Soğuk havalar kalp krizi riskini artırıyor

Soğuk havalar kalp krizi riskini artırıyor
Antalya'da, kardiyoloji uzmanı öğretim üyesi Dr. İsmail Ateş,soğuk havalrın kalp krizi riskinin arttığını belirterek, "Ekim ve nisan ayları arasında özellikle koroner kalp hastalarında krizler artar" dedi.

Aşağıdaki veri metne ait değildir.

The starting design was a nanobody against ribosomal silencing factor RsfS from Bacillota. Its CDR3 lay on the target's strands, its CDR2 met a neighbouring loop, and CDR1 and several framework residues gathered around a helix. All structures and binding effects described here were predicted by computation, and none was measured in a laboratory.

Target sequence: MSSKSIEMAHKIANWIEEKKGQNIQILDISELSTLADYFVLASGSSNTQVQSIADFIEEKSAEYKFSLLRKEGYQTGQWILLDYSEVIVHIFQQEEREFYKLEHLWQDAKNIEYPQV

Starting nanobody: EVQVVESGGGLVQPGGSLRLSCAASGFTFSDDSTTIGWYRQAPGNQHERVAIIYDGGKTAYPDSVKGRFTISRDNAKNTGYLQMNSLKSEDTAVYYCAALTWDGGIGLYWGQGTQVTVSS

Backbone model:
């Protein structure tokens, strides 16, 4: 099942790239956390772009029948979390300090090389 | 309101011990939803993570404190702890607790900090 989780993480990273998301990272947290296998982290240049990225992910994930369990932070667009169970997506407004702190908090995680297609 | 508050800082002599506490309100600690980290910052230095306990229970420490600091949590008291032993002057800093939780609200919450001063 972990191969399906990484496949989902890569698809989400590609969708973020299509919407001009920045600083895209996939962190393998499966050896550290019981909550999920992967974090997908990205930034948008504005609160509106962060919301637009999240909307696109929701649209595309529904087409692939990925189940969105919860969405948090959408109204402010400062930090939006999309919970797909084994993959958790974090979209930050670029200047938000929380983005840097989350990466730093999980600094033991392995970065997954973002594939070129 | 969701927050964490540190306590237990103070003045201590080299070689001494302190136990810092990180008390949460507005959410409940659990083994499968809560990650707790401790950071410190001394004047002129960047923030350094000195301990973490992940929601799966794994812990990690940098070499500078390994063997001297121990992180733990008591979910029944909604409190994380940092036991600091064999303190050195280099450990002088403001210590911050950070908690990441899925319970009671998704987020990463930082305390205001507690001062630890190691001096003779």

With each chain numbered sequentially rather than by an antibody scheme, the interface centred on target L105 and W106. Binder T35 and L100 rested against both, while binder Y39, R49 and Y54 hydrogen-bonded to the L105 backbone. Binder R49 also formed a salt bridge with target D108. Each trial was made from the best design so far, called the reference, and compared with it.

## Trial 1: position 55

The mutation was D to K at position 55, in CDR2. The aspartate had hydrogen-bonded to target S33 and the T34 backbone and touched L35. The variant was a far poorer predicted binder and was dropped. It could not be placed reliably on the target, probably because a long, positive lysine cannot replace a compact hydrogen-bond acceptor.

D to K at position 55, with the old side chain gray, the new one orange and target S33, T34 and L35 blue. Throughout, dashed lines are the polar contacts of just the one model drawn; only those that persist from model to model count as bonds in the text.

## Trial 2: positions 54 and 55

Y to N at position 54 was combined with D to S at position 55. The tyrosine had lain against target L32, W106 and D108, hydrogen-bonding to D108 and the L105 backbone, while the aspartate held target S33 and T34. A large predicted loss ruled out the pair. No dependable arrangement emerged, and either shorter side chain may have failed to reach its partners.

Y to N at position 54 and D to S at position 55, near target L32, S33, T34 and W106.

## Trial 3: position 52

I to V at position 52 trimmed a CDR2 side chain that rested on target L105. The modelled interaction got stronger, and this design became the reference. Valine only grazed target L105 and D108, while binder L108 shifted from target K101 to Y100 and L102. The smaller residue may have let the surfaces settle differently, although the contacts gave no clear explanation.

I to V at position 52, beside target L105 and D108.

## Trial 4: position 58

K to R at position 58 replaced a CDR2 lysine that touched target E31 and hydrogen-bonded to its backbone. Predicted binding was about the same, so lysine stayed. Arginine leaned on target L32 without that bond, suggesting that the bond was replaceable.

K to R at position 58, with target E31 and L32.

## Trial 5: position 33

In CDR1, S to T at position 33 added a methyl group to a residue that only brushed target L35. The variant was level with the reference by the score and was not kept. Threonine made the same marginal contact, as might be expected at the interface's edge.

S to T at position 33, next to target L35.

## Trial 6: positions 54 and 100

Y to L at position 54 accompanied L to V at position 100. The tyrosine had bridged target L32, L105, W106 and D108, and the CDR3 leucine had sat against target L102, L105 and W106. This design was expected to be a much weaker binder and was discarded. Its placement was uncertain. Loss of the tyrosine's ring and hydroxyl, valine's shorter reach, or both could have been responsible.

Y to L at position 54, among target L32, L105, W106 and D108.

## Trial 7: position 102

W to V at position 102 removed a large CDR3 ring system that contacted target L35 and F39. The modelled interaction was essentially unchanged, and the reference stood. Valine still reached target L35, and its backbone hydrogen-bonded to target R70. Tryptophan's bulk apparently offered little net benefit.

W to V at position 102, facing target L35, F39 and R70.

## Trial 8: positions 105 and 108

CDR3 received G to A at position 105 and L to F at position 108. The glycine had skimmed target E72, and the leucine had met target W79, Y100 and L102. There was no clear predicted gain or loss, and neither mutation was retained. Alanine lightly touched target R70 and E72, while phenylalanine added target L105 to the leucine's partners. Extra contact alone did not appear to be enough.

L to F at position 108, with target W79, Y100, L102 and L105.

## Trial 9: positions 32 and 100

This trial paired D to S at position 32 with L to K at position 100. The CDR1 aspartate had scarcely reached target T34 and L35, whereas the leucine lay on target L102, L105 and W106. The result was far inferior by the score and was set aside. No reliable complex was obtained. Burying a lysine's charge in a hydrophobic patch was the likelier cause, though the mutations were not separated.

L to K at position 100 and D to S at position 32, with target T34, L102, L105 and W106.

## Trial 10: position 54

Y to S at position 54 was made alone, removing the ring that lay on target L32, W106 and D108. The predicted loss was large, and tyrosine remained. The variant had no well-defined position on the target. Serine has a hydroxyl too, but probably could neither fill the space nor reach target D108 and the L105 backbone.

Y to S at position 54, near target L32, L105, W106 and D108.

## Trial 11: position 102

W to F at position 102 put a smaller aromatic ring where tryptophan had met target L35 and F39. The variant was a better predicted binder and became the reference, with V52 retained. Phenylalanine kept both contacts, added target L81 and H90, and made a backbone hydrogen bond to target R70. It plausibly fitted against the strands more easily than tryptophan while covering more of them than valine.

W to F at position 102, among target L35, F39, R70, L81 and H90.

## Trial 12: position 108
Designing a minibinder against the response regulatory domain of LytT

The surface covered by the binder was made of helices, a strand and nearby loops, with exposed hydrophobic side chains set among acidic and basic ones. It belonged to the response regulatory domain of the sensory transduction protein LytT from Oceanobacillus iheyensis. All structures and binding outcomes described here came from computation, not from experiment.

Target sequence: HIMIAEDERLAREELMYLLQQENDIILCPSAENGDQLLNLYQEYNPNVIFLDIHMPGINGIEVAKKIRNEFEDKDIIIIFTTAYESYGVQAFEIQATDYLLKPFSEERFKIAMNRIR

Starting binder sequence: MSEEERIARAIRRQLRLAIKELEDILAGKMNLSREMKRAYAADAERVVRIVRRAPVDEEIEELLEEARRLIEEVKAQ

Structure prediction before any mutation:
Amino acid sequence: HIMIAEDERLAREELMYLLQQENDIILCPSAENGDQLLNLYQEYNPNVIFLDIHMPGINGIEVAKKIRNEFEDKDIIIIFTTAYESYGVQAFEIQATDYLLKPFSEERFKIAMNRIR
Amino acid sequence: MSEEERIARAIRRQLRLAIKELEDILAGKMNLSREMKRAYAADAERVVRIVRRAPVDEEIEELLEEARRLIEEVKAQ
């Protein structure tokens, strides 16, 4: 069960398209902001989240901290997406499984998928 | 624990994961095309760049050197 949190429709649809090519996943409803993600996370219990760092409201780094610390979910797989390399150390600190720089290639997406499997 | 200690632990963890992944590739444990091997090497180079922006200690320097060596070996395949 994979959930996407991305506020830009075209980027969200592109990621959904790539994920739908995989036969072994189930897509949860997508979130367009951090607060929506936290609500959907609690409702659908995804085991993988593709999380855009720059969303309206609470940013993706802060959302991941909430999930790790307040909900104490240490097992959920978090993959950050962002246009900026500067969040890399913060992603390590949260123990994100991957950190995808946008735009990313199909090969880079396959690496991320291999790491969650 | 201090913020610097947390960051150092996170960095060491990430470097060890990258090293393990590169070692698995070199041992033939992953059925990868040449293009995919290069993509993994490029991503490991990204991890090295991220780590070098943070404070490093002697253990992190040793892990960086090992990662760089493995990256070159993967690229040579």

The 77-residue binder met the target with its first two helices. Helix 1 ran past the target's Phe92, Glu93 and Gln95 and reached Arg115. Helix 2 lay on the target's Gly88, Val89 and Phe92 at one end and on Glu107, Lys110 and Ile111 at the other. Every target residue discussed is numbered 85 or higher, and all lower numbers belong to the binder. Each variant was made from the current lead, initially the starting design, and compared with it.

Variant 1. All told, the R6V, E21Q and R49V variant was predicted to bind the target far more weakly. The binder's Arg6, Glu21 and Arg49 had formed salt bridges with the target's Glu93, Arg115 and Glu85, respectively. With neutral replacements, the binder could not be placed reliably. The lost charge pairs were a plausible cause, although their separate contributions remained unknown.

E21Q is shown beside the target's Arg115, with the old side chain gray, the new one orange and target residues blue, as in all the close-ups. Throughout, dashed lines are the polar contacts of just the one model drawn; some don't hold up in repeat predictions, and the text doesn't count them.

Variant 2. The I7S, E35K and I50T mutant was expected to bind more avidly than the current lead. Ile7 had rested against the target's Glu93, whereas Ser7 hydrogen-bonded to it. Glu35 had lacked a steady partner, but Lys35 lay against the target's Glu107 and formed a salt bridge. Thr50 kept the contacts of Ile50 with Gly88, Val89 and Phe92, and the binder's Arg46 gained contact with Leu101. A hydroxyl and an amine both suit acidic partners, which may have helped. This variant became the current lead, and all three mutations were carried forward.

Soğukla birlikte kalbi besleyen damarlarda spazma yatkınlık oluştuğunu belirten Kardiyoloji uzmanı öğretim üyesi Dr. İsmail Ateş, bu dönemde kan akışkanlığında değişmeler meydana geldiğini söyledi. Kış aylarında özellikle üst solunum yolları enfeksiyonlarının kalp krizi riskini artırdığını vurgulayan Ateş, geçirilen enfeksiyonun hemen tedavi edilmesi gerektiğini anlattı. Ateş, araştırmalara göre koruyucu aşı yaptırmanın kalp krizi riskini azalttığını söyledi.

"KIŞ AYLARINDA HASTA SAYISI 25-30'A ÇIKIYOR"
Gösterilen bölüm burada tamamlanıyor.